+++ DATA EXTRACT

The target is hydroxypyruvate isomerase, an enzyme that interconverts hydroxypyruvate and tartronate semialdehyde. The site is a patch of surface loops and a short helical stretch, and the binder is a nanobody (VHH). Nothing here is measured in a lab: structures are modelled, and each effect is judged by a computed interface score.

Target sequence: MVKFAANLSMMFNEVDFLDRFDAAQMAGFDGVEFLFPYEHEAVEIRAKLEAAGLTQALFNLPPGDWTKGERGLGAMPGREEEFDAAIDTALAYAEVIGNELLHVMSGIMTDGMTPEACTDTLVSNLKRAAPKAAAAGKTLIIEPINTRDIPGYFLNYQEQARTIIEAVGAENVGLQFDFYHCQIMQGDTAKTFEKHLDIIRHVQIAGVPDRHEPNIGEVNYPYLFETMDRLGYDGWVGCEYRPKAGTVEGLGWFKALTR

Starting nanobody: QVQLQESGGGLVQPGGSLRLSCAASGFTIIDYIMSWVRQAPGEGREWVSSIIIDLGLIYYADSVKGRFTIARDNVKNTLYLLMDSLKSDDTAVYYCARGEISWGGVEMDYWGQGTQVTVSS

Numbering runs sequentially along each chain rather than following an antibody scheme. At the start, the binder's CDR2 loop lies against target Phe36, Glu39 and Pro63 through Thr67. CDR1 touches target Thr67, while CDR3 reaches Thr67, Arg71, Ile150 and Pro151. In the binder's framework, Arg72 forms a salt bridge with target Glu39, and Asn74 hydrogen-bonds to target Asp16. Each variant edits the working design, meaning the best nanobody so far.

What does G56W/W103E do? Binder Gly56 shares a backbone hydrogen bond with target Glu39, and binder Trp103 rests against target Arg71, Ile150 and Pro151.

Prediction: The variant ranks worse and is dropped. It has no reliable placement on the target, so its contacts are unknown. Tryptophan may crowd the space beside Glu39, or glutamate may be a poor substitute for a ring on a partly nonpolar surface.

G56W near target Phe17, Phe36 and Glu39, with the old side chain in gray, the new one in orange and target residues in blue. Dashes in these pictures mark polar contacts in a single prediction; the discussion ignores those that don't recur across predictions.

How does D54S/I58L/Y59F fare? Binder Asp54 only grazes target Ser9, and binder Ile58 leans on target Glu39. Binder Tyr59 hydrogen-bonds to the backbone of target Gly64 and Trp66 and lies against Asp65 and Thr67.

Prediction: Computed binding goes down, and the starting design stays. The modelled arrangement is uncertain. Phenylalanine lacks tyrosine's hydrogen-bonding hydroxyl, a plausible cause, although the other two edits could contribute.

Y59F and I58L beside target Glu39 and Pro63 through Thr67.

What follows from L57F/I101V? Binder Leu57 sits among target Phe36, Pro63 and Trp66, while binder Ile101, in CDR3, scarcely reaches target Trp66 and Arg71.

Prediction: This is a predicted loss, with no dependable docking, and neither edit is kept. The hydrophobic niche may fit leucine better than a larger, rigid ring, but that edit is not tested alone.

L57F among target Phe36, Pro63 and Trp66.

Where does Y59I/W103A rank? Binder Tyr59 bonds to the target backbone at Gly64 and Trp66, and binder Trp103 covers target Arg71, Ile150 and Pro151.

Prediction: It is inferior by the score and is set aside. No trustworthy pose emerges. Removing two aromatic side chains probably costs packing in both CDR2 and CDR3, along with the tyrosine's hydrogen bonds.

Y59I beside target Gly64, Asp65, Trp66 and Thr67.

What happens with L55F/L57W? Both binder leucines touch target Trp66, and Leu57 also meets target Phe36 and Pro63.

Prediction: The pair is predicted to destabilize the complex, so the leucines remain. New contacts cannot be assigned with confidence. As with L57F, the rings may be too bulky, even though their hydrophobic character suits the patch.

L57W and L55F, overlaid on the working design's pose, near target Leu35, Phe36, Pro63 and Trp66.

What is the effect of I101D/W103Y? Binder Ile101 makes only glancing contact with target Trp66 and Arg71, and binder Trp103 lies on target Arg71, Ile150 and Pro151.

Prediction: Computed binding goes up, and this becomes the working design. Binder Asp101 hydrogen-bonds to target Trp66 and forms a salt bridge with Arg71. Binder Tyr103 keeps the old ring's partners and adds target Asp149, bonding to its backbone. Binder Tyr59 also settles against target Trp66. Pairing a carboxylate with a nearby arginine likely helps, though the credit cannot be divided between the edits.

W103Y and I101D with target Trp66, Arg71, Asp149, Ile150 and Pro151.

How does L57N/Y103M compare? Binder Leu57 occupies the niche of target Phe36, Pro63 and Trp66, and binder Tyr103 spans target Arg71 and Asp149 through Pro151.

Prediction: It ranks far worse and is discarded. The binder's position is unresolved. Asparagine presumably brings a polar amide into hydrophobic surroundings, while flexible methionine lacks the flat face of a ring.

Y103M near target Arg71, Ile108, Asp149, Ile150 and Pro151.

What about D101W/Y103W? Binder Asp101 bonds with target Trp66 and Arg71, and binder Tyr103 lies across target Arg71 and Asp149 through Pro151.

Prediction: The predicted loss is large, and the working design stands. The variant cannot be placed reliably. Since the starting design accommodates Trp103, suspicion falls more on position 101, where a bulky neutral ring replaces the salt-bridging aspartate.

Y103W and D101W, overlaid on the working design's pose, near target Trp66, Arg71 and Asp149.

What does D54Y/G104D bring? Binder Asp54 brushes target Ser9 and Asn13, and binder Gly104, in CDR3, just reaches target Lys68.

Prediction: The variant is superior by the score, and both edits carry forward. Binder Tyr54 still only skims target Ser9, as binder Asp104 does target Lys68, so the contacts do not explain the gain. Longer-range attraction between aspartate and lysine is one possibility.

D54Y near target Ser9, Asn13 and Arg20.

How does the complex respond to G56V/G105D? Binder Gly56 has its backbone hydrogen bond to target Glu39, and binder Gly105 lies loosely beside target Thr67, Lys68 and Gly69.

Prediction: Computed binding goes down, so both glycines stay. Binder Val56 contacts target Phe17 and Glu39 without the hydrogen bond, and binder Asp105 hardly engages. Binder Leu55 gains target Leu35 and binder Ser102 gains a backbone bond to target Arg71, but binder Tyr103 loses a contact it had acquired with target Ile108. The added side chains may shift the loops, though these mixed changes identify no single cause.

++++++

All that belongs in the answer is the run of lines above from the line containing "G56W near target" through the line containing "How does D54S/I58L/Y59F", exactly as written.

G56W near target Phe17, Phe36 and Glu39, with the old side chain in gray, the new one in orange and target residues in blue. Dashes in these pictures mark polar contacts in a single prediction; the discussion ignores those that don't recur across predictions.

How does D54S/I58L/Y59F fare? Binder Asp54 only grazes target Ser9, and binder Ile58 leans on target Glu39. Binder Tyr59 hydrogen-bonds to the backbone of target Gly64 and Trp66 and lies against Asp65 and Thr67.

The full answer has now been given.